National General maintains internal declination triggers that override state-level acceptance even in the 18 markets where DUI business is written. Second DUI within 10 years results in automatic declination regardless of state. First-offense DUI combined with at-fault accident in the prior 36 months also triggers declination in all states except Alabama and Mississippi. BAC level at arrest creates tier breakpoints. BAC below 0.15% qualifies for standard DUI pricing in acceptance states. BAC between 0.15% and 0.20% moves to enhanced-risk tier with 25–40% higher premiums but remains insurable. BAC above 0.20% or refusal to submit to testing results in declination in Ohio, Texas, Georgia, and North Carolina—only Alabama, Mississippi, Louisiana, and South Carolina will quote extreme BAC cases. Commercial driver's license holders are declined nationally regardless of whether the DUI occurred in a personal or commercial vehicle. National General does not write commercial auto and will not issue personal policies to CDL holders with any DUI history. If you hold a CDL, expect declination even if your conviction is 8 years old and you're applying in an acceptance state.
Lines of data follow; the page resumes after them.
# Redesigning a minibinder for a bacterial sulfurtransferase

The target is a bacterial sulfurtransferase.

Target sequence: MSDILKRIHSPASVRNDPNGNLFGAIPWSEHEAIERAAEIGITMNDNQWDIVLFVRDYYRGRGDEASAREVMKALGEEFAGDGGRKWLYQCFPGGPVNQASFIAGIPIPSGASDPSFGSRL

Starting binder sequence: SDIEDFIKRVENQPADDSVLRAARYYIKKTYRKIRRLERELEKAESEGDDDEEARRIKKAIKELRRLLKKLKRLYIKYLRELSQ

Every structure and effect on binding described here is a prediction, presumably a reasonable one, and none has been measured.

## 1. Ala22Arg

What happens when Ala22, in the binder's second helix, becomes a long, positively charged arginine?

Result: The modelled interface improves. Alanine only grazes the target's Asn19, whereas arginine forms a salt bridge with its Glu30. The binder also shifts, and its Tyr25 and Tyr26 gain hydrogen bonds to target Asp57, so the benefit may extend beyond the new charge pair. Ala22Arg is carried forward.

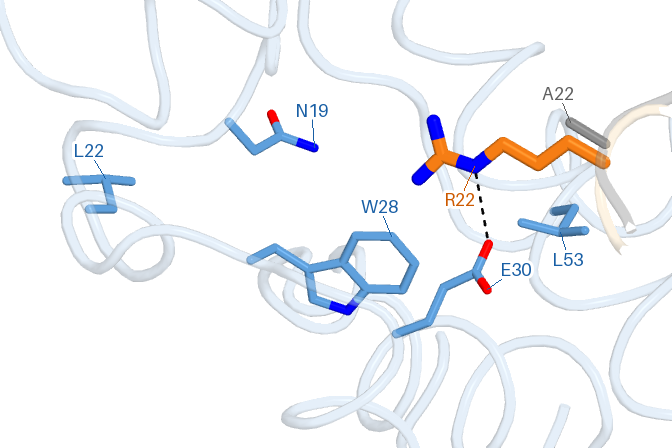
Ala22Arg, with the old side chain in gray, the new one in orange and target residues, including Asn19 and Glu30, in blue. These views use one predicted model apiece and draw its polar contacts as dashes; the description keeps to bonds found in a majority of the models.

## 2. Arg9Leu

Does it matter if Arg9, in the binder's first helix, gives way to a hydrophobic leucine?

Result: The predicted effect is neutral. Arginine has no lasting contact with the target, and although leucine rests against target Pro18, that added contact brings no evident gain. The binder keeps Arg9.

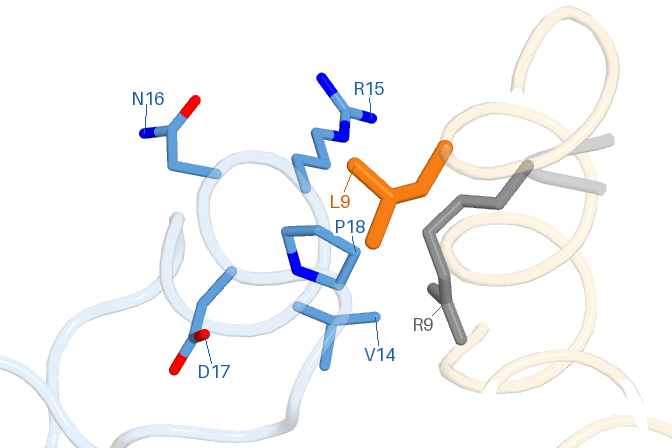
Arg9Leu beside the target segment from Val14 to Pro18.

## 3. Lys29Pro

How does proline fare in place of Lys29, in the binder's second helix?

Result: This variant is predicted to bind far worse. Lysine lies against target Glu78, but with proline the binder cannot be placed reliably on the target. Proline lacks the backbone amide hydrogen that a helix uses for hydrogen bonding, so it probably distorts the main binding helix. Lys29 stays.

How National General compares to Progressive and The General for DUI coverage

Progressive accepts DUI drivers in all 50 states with no waiting period and offers same-day SR-22 electronic filing in 48 states. Base rates run $15–$35/mo higher than National General in Alabama, Ohio, and Texas but $20–$50/mo lower in Virginia, Nevada, and Georgia. Progressive applies tiered surcharge structures rather than high-risk base pricing, meaning drivers with strong prior history pay less while newer drivers pay more. The General operates in 46 states and accepts all first-offense DUI drivers immediately post-conviction with no lookback waiting periods. Monthly premiums average $10–$20/mo higher than National General in most states but The General allows full coverage binding at initial quote—National General requires 12-month liability-only period first. SR-22 filing is same-day electronic in 44 states through The General. National General becomes most competitive in Alabama, Mississippi, Arkansas, and South Carolina for drivers seeking the lowest monthly liability premium and willing to wait through processing timelines. Progressive wins in states requiring fast SR-22 turnaround or full coverage immediately post-conviction. The General fills the gap for second-offense DUI drivers or extreme BAC cases that National General declines.